This is a 71-year-old woman, with a history of interest for 25 years, diagnosed with hypertension, rheumatic polymyalgia and temporal arteritis.
In 1988 it was detected after a metrorrhagia study, an endometrial tumor, performing hysterectomy plus double adnexectomy, objectifying in the anatomopathological study that it was not a well differentiated internal lymphatic adenocarcinoma (i.e., non differentiated).
Later, she received radiotherapy with a 60-blot in the pelvis and brachytherapy in the vaginal dome.
He underwent periodic reviews without evidence of relapse.
In 2003, the patient consulted for irritative cough and mild hemoptoic expectoration, with a mass in the left upper lobe visualized in a simple chest X-ray.
With the suspicion of bronchogenic neoplasia, the studies were completed, performing a toraco-abscessive CAT scan with no other pelvic lobule, finding that 8 cm necrotic mass in LSI with alterations of this.
Bronchoscopy showed a tumor in the anterior segment of the lobe, the BAS and bronchial biopsy were compatible with poorly differentiated epidermoid carcinoma.

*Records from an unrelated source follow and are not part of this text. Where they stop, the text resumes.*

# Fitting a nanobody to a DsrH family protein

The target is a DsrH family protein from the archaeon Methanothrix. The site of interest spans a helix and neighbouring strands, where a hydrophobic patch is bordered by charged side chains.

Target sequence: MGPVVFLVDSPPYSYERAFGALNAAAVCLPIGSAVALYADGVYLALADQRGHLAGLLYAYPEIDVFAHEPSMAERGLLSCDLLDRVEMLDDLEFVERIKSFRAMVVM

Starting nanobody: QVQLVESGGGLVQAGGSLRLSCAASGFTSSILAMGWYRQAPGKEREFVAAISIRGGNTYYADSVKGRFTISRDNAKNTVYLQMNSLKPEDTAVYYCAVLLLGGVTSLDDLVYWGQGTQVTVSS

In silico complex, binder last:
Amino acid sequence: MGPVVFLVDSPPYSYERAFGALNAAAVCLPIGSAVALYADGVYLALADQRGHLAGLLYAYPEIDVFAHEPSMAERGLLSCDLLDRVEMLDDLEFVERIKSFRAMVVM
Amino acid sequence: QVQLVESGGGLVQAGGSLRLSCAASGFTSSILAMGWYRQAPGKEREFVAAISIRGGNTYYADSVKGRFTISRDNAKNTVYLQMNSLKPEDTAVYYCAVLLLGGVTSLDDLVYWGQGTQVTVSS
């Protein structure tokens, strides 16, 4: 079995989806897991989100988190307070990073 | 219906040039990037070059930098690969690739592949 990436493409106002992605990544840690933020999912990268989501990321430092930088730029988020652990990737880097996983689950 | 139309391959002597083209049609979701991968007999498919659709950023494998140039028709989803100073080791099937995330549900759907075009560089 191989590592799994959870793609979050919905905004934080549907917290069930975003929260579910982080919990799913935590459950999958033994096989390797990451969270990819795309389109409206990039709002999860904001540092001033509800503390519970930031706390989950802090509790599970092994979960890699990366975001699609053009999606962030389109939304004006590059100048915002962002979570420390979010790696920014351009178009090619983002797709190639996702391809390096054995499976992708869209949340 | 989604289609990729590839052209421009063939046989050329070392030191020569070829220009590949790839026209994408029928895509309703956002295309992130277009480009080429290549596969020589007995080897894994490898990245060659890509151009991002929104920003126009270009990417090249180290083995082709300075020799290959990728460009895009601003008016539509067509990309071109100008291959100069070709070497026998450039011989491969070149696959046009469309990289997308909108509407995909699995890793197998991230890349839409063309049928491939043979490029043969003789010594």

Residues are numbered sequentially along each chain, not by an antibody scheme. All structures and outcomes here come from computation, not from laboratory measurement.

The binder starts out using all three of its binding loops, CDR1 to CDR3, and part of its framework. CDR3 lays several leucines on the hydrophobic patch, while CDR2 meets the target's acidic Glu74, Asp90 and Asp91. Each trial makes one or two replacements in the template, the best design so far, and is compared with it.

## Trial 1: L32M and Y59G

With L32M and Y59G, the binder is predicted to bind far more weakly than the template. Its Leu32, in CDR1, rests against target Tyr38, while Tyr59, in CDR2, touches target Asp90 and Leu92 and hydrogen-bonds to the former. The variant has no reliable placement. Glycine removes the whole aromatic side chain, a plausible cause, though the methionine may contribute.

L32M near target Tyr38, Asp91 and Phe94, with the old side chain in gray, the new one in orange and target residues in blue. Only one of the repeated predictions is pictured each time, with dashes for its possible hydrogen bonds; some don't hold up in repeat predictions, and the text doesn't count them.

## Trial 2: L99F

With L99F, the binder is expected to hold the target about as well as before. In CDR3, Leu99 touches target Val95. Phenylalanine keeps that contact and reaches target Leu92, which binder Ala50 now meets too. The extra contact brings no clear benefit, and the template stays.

With the clinical diagnosis of each carcinoma Epidermoid of Pullet T2 N0 M0, it was decided to start neoadjuvant chemotherapy with the Carboplatin scheme (AUC 6200mg.2) plus Paclita2).

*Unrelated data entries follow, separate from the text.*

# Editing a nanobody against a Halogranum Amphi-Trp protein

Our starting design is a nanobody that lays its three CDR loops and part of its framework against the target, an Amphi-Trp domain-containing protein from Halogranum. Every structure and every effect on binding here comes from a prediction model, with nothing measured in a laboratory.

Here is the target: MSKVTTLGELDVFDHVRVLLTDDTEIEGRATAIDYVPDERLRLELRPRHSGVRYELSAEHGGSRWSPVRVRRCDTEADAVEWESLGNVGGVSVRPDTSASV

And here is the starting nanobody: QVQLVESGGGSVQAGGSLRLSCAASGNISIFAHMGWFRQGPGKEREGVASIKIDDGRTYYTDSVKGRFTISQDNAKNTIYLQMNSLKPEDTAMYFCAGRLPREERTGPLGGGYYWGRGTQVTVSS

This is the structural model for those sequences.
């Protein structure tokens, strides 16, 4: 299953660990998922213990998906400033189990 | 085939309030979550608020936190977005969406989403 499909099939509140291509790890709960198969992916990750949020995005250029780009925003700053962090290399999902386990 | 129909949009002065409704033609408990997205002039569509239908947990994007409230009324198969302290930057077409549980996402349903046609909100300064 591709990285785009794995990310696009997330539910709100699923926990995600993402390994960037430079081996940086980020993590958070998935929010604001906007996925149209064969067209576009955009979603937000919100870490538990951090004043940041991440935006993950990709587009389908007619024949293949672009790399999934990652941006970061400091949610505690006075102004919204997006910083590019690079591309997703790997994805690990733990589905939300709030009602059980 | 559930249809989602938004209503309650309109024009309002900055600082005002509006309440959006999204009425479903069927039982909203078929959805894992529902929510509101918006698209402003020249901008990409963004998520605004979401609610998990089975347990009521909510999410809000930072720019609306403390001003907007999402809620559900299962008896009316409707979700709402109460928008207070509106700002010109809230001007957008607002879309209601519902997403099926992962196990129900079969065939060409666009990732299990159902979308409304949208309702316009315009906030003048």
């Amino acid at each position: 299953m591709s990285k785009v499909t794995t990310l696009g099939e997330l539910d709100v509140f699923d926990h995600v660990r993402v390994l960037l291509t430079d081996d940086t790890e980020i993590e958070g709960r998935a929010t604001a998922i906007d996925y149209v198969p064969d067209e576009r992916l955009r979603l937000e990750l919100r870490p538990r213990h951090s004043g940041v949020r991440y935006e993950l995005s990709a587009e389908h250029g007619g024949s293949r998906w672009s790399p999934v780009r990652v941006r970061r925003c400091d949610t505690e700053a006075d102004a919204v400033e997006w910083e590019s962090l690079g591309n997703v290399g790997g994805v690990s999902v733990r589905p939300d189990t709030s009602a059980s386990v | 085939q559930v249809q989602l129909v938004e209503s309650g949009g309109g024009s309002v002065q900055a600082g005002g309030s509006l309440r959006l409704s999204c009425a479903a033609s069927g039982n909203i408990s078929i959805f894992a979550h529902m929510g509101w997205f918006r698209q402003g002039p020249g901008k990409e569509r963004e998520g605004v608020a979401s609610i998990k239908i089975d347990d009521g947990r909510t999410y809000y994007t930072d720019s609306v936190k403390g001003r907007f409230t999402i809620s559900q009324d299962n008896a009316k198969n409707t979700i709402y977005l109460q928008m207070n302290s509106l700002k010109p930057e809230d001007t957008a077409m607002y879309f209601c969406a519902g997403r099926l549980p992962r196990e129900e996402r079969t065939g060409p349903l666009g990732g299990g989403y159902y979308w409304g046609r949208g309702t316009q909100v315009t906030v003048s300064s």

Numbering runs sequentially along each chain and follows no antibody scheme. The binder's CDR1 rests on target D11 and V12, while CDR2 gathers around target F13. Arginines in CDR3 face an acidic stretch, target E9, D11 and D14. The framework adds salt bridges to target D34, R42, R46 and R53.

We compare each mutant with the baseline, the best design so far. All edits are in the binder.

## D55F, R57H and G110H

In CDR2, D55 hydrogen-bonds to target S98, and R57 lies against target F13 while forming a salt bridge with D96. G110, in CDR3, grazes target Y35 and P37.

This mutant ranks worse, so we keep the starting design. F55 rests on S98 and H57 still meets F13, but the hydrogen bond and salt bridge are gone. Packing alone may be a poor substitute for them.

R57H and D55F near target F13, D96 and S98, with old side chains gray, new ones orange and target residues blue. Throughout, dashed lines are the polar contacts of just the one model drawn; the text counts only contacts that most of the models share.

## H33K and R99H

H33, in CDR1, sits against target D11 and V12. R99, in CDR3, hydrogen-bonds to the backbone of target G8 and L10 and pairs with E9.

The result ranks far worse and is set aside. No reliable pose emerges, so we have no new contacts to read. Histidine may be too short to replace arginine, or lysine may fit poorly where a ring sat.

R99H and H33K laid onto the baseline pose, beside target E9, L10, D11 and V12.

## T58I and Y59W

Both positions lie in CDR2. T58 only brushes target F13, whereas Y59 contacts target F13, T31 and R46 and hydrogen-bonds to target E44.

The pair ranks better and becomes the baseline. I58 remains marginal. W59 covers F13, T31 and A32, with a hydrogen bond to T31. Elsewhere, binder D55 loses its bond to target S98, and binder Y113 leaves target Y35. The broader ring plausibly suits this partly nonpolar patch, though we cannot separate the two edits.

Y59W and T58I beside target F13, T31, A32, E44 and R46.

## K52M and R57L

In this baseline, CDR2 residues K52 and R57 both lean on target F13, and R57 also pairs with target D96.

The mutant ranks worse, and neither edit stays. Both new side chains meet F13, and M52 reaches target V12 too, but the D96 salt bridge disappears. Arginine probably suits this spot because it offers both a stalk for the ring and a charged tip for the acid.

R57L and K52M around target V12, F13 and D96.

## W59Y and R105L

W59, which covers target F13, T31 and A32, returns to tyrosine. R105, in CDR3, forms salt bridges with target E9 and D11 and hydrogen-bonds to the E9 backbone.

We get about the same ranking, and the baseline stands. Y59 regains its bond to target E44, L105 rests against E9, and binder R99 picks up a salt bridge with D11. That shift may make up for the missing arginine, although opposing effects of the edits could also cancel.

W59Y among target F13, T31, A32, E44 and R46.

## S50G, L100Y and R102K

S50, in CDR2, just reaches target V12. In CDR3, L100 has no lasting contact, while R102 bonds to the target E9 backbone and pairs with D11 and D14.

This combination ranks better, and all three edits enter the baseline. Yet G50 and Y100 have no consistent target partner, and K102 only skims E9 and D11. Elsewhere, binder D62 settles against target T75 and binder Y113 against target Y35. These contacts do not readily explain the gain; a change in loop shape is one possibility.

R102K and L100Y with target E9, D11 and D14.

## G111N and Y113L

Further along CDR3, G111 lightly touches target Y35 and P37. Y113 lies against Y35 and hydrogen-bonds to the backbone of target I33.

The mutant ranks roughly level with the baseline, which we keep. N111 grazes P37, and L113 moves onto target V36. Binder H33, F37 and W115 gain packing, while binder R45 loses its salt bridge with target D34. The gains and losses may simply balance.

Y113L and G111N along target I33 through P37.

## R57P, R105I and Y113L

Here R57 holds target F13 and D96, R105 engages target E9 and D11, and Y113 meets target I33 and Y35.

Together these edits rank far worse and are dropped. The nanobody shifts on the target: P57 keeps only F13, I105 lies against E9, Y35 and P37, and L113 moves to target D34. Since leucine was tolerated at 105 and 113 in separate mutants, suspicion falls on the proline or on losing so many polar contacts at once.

After three cycles of treatment, a partial response was observed in the studies and the patient underwent left upper lobectomy and lymphadenectomy.
The analysis of the surgical specimen showed a tumor corresponding to adenocarcinoma with poorly differentiated areas, with some scaly area, with positive immunohistochemical result in the expression of estrogens and progesterone, and negative for TTF-1 and CK20.
These confirmatory results changed the initial approach, not being a primary lung tumor as thought, but a pulmonary relapse of its endometrial tumor.
The patient is being treated with megestrol acetate, with good tolerance, disease-free and currently being followed up.